王雱正正經經說事的時候很容易讓人忘記他的年紀。吳氏問道:“去做什麼?你難道想把這東西拿到書坊去賣?”吳氏會這麼問,自然是因為王雱上回把紙牌擺到書坊裡了。既然能賣紙牌,再賣個小掛件似乎也不稀奇。
見王安石也在一邊豎起耳朵旁聽,王雱故意道:“不,這個不賣,明兒你帶我過去就知道啦。”他蹬蹬蹬地跑到箱籠前掀起蓋子,抱出一套自己的換洗衣物朝王安石喊,“爹~”
王安石還以為今天能蒙混過去,見王雱跑去掀箱籠就知道不好。他瞪兒子一眼,無奈地說:“行了,彆喊了,走吧走吧,去洗澡。”
鄭思一直有點慫,習慣性瞻前顧後的那種。他讀了些書,學了什麼“君子耳不聞人之非,目不視人之短,口不言人之過”,告狀這種事他做不來。他那姓鮑的同窗大概也看出了這一點,所以他去了幾天就欺負他幾天。
武興就是聽了鄭思的大道理頭疼,才會把王雱給搬來。這學文的家夥腦袋彎彎曲曲的,他著實不懂鄭思的想法,隻能讓王雱過來想想辦法。他總不能衝進縣學去揍人吧?

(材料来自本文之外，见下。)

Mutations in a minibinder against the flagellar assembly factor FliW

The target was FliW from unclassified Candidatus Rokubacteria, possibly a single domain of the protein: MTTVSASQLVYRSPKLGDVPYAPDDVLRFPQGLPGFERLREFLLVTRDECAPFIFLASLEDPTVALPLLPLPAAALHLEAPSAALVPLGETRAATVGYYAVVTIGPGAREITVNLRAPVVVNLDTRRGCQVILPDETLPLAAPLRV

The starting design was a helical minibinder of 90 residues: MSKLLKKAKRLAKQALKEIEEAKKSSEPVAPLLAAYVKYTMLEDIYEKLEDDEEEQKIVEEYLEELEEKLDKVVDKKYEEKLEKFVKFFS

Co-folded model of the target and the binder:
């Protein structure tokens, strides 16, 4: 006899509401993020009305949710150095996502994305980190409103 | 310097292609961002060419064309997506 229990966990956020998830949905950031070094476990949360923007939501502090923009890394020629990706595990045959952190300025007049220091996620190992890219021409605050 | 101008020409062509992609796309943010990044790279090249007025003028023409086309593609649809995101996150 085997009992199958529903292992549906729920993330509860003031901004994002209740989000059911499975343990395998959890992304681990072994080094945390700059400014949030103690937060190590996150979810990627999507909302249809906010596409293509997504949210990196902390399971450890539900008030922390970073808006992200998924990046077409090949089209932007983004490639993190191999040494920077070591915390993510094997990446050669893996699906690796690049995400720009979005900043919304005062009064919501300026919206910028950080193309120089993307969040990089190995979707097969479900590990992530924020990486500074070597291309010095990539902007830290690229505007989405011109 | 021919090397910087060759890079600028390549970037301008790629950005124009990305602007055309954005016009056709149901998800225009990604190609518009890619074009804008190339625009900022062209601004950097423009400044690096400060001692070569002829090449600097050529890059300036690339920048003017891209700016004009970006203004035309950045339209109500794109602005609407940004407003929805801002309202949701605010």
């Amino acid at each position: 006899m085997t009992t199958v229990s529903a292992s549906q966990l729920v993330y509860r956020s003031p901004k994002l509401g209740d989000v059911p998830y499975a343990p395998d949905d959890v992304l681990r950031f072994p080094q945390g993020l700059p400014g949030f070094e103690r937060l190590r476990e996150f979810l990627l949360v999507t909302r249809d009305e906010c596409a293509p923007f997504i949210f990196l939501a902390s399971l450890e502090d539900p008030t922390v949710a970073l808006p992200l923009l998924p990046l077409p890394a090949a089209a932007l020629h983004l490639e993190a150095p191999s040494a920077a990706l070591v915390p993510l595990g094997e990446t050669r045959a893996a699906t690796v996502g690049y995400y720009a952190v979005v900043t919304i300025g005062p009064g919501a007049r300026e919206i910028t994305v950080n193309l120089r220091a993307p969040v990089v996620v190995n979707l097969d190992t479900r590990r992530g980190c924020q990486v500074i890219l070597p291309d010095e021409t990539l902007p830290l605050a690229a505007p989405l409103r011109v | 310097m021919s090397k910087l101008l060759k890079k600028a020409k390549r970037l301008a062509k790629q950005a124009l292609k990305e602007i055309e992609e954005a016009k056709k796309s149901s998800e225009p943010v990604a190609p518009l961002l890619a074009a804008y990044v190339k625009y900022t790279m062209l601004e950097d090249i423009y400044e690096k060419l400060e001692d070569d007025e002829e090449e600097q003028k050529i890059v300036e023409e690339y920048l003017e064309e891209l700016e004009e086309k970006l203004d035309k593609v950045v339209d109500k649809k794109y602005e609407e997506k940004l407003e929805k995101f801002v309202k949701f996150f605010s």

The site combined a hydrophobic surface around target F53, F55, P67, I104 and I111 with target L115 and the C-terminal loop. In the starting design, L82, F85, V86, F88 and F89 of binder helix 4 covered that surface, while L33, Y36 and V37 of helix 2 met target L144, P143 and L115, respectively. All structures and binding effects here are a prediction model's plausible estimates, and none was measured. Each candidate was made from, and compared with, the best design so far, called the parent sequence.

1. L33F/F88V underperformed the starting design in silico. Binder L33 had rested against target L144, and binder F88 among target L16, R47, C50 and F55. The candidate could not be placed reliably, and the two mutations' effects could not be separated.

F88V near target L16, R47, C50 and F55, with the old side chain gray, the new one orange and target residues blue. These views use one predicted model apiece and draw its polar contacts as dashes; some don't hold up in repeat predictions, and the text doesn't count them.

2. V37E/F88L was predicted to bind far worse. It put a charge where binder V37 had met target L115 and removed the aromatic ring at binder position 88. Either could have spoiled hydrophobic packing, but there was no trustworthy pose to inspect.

王雱聽完鄭思一通道理,也懵了。君子就要不聽不看不說嗎?他嚴肅地瞅了鄭思半餉,小臉蛋繃得緊緊的。小小年紀就學了邪門歪道長歪了,怎麼辦?
鄭思被王雱看得心裡發虛:“不對嗎?”
王雱瞅著鄭思:“君子五常,知道是哪五常嗎?”
這個問題太極除了,鄭思答得很快:“仁、義、禮、智、信。”
“他欺負你,你明明有能力製止他們卻不製止,以後他肯定會變本加厲地欺負其他人——你等於當了害人的幫凶,不仁!你爹千托萬請把你送進縣學,先生每天督促你們向學,你們卻把精力消耗在這些狗屁倒灶的事上,不義!不仁不義,就是無禮!”王雱說,“至於智和信,那就更不用說了,照你那套不聽不看不說的理論,你肯定是做不到的——你這仁義禮智信樣樣不行,早點轉行吧,彆讀書了。”
王雱年紀小,說話慢騰騰的,偏偏每一句話都戳心得很,鄭思越聽越覺得自己做得不對,整個人都蔫了。
王雱把鄭思說通了,又開始教鄭思怎麼告黑狀,告狀是有技巧的,首先絕對不能讓夫子覺得你是個愛告狀的小人;其次,告狀不能零零散散,一定要逮住最大的黑點可著勁告,爭取一擊到位,免得對方反撲!
這下輪到鄭思懵了。
鄭思是個老實孩子,老實孩子有什麼好處?老師信任啊!鄭思按照王雱的指示,對夫子恭恭敬敬,主動問要不要幫忙收作業、主動給夫子添茶水,王雱說這不是狗腿,這是對師長的尊敬。
尊敬師長不對嗎?看到這麼博學的夫子,你不會打心裡想多往他跟前湊、天天請教問題嗎?既然你想,那給夫子忙前忙後、斟茶倒水,難道有問題嗎?你要是隻有在請教問題時才想起夫子,那才叫功利,那才叫市儈!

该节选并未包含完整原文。